# [WHAT IS BEING ASKED]
Your result should be every line of the records below that contains the word "were".

# [EXERCISE DATA]
══════════

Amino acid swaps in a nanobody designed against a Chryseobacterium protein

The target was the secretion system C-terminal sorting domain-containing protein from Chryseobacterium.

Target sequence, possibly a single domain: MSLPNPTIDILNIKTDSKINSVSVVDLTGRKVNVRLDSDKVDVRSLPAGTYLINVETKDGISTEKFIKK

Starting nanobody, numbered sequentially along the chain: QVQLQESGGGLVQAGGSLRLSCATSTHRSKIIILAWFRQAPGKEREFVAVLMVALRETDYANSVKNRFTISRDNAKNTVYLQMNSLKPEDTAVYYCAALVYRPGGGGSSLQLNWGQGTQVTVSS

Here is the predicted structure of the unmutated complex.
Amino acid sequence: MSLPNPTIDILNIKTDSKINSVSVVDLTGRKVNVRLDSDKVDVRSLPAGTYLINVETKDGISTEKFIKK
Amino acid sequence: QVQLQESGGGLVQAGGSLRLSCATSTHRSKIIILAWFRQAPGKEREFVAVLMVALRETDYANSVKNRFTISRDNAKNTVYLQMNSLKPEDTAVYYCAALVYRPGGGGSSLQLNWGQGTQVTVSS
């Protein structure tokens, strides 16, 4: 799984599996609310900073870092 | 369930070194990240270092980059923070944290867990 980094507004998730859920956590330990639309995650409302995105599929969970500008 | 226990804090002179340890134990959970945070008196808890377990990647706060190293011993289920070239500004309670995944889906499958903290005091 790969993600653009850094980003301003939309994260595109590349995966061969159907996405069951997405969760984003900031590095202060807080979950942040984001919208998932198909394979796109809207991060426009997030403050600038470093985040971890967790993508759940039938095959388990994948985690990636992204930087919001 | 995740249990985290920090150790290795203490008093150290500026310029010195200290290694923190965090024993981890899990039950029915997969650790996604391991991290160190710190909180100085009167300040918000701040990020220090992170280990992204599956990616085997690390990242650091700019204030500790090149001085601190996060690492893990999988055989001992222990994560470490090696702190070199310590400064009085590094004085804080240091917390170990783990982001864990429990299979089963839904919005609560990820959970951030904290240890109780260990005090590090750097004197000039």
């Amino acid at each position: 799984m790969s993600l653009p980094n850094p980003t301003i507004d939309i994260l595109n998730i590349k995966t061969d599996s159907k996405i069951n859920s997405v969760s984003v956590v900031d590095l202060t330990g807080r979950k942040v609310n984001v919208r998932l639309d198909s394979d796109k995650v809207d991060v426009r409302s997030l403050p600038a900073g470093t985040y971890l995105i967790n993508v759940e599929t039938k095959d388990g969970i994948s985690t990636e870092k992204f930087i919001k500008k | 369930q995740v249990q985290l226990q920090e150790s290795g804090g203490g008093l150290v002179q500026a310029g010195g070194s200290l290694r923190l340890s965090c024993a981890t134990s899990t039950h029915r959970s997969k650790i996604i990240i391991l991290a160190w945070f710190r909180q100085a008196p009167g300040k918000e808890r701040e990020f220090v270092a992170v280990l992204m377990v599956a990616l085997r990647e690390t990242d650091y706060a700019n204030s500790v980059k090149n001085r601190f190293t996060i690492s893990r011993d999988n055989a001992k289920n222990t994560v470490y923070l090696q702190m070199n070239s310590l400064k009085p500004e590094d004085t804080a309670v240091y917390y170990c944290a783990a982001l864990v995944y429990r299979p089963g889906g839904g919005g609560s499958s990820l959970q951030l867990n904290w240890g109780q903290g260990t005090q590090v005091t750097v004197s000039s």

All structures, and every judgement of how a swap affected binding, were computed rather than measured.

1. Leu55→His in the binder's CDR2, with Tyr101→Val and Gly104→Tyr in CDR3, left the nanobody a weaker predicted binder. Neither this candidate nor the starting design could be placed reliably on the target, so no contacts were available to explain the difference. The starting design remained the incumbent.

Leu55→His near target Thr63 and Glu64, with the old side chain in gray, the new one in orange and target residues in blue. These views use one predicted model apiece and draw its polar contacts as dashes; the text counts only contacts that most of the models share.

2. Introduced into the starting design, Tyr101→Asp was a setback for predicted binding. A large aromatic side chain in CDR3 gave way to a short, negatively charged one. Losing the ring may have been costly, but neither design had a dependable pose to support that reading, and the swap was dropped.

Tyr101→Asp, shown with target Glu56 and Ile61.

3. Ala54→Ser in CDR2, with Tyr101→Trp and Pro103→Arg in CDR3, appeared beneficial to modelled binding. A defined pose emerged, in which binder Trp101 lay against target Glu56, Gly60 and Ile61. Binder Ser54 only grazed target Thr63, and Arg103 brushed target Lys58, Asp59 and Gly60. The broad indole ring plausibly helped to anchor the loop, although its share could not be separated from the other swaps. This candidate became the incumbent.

══════════

# [COMPLETED TASK]
All structures, and every judgement of how a swap affected binding, were computed rather than measured.
1. Leu55→His in the binder's CDR2, with Tyr101→Val and Gly104→Tyr in CDR3, left the nanobody a weaker predicted binder. Neither this candidate nor the starting design could be placed reliably on the target, so no contacts were available to explain the difference. The starting design remained the incumbent.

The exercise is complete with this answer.